### ACTION ITEM
The whole listing needs retyping exactly; keep the pictures out of it.

________________

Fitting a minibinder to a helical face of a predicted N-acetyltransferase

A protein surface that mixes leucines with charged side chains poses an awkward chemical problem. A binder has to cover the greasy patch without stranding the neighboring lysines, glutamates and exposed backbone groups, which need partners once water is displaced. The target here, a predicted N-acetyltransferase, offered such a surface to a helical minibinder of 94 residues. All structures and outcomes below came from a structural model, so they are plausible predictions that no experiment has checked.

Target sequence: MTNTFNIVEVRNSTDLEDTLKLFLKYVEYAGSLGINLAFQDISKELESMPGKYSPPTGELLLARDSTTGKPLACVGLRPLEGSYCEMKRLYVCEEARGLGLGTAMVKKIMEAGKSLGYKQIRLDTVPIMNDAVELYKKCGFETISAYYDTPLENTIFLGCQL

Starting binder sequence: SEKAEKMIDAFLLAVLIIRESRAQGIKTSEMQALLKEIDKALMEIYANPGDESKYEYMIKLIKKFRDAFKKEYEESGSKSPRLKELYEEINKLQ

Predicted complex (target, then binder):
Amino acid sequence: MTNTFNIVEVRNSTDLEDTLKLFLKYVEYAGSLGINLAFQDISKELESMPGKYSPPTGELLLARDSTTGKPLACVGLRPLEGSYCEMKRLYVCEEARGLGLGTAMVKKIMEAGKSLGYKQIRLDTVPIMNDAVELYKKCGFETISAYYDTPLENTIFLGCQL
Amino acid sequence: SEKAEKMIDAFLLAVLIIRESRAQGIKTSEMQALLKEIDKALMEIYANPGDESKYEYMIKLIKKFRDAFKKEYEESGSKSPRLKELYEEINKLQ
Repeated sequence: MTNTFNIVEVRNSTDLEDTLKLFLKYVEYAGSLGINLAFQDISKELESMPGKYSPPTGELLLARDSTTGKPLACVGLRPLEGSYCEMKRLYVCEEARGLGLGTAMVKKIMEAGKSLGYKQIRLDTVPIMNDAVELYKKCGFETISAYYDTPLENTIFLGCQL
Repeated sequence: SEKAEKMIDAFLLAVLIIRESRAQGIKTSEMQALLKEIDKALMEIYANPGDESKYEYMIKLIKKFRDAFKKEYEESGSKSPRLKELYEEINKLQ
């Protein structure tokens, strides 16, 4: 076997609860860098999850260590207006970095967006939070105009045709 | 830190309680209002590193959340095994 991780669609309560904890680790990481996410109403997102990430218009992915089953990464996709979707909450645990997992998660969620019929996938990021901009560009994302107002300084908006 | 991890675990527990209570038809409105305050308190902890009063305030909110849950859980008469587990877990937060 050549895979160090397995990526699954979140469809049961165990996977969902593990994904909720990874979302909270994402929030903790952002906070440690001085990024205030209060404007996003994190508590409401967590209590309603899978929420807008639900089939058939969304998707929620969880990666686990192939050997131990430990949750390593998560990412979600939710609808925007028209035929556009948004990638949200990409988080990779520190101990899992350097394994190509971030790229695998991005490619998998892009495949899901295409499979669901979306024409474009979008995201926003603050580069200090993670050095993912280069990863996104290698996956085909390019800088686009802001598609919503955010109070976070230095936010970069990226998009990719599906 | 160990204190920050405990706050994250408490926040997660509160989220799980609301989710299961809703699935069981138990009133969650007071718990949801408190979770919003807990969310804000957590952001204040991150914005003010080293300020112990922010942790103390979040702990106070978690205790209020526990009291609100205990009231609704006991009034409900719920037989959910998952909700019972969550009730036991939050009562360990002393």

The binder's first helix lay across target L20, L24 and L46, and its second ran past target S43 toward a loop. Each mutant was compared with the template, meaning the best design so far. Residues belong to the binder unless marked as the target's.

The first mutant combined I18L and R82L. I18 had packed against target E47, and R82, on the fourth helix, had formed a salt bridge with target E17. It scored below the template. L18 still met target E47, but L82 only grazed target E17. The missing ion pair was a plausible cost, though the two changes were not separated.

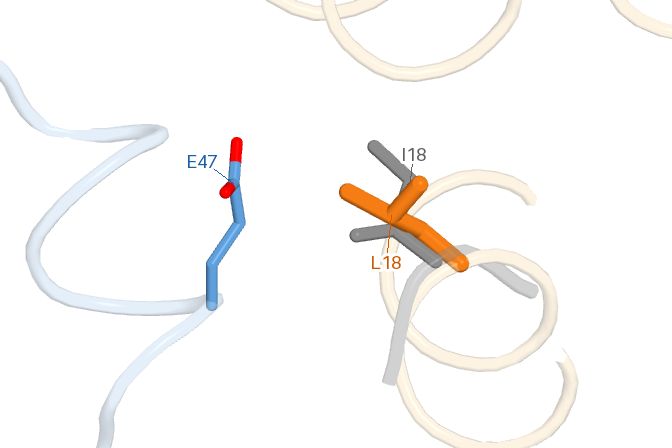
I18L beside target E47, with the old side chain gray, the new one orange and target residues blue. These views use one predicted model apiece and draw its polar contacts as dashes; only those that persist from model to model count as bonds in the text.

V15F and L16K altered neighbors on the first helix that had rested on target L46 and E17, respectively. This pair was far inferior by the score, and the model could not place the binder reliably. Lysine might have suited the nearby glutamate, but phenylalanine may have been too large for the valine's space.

________________

### RESPONSE
Fitting a minibinder to a helical face of a predicted N-acetyltransferase

A protein surface that mixes leucines with charged side chains poses an awkward chemical problem. A binder has to cover the greasy patch without stranding the neighboring lysines, glutamates and exposed backbone groups, which need partners once water is displaced. The target here, a predicted N-acetyltransferase, offered such a surface to a helical minibinder of 94 residues. All structures and outcomes below came from a structural model, so they are plausible predictions that no experiment has checked.

Target sequence: MTNTFNIVEVRNSTDLEDTLKLFLKYVEYAGSLGINLAFQDISKELESMPGKYSPPTGELLLARDSTTGKPLACVGLRPLEGSYCEMKRLYVCEEARGLGLGTAMVKKIMEAGKSLGYKQIRLDTVPIMNDAVELYKKCGFETISAYYDTPLENTIFLGCQL

Starting binder sequence: SEKAEKMIDAFLLAVLIIRESRAQGIKTSEMQALLKEIDKALMEIYANPGDESKYEYMIKLIKKFRDAFKKEYEESGSKSPRLKELYEEINKLQ

Predicted complex (target, then binder):
Amino acid sequence: MTNTFNIVEVRNSTDLEDTLKLFLKYVEYAGSLGINLAFQDISKELESMPGKYSPPTGELLLARDSTTGKPLACVGLRPLEGSYCEMKRLYVCEEARGLGLGTAMVKKIMEAGKSLGYKQIRLDTVPIMNDAVELYKKCGFETISAYYDTPLENTIFLGCQL
Amino acid sequence: SEKAEKMIDAFLLAVLIIRESRAQGIKTSEMQALLKEIDKALMEIYANPGDESKYEYMIKLIKKFRDAFKKEYEESGSKSPRLKELYEEINKLQ
Repeated sequence: MTNTFNIVEVRNSTDLEDTLKLFLKYVEYAGSLGINLAFQDISKELESMPGKYSPPTGELLLARDSTTGKPLACVGLRPLEGSYCEMKRLYVCEEARGLGLGTAMVKKIMEAGKSLGYKQIRLDTVPIMNDAVELYKKCGFETISAYYDTPLENTIFLGCQL
Repeated sequence: SEKAEKMIDAFLLAVLIIRESRAQGIKTSEMQALLKEIDKALMEIYANPGDESKYEYMIKLIKKFRDAFKKEYEESGSKSPRLKELYEEINKLQ
């Protein structure tokens, strides 16, 4: 076997609860860098999850260590207006970095967006939070105009045709 | 830190309680209002590193959340095994 991780669609309560904890680790990481996410109403997102990430218009992915089953990464996709979707909450645990997992998660969620019929996938990021901009560009994302107002300084908006 | 991890675990527990209570038809409105305050308190902890009063305030909110849950859980008469587990877990937060 050549895979160090397995990526699954979140469809049961165990996977969902593990994904909720990874979302909270994402929030903790952002906070440690001085990024205030209060404007996003994190508590409401967590209590309603899978929420807008639900089939058939969304998707929620969880990666686990192939050997131990430990949750390593998560990412979600939710609808925007028209035929556009948004990638949200990409988080990779520190101990899992350097394994190509971030790229695998991005490619998998892009495949899901295409499979669901979306024409474009979008995201926003603050580069200090993670050095993912280069990863996104290698996956085909390019800088686009802001598609919503955010109070976070230095936010970069990226998009990719599906 | 160990204190920050405990706050994250408490926040997660509160989220799980609301989710299961809703699935069981138990009133969650007071718990949801408190979770919003807990969310804000957590952001204040991150914005003010080293300020112990922010942790103390979040702990106070978690205790209020526990009291609100205990009231609704006991009034409900719920037989959910998952909700019972969550009730036991939050009562360990002393």

The binder's first helix lay across target L20, L24 and L46, and its second ran past target S43 toward a loop. Each mutant was compared with the template, meaning the best design so far. Residues belong to the binder unless marked as the target's.

The first mutant combined I18L and R82L. I18 had packed against target E47, and R82, on the fourth helix, had formed a salt bridge with target E17. It scored below the template. L18 still met target E47, but L82 only grazed target E17. The missing ion pair was a plausible cost, though the two changes were not separated.

I18L beside target E47, with the old side chain gray, the new one orange and target residues blue. These views use one predicted model apiece and draw its polar contacts as dashes; only those that persist from model to model count as bonds in the text.

V15F and L16K altered neighbors on the first helix that had rested on target L46 and E17, respectively. This pair was far inferior by the score, and the model could not place the binder reliably. Lysine might have suited the nearby glutamate, but phenylalanine may have been too large for the valine's space.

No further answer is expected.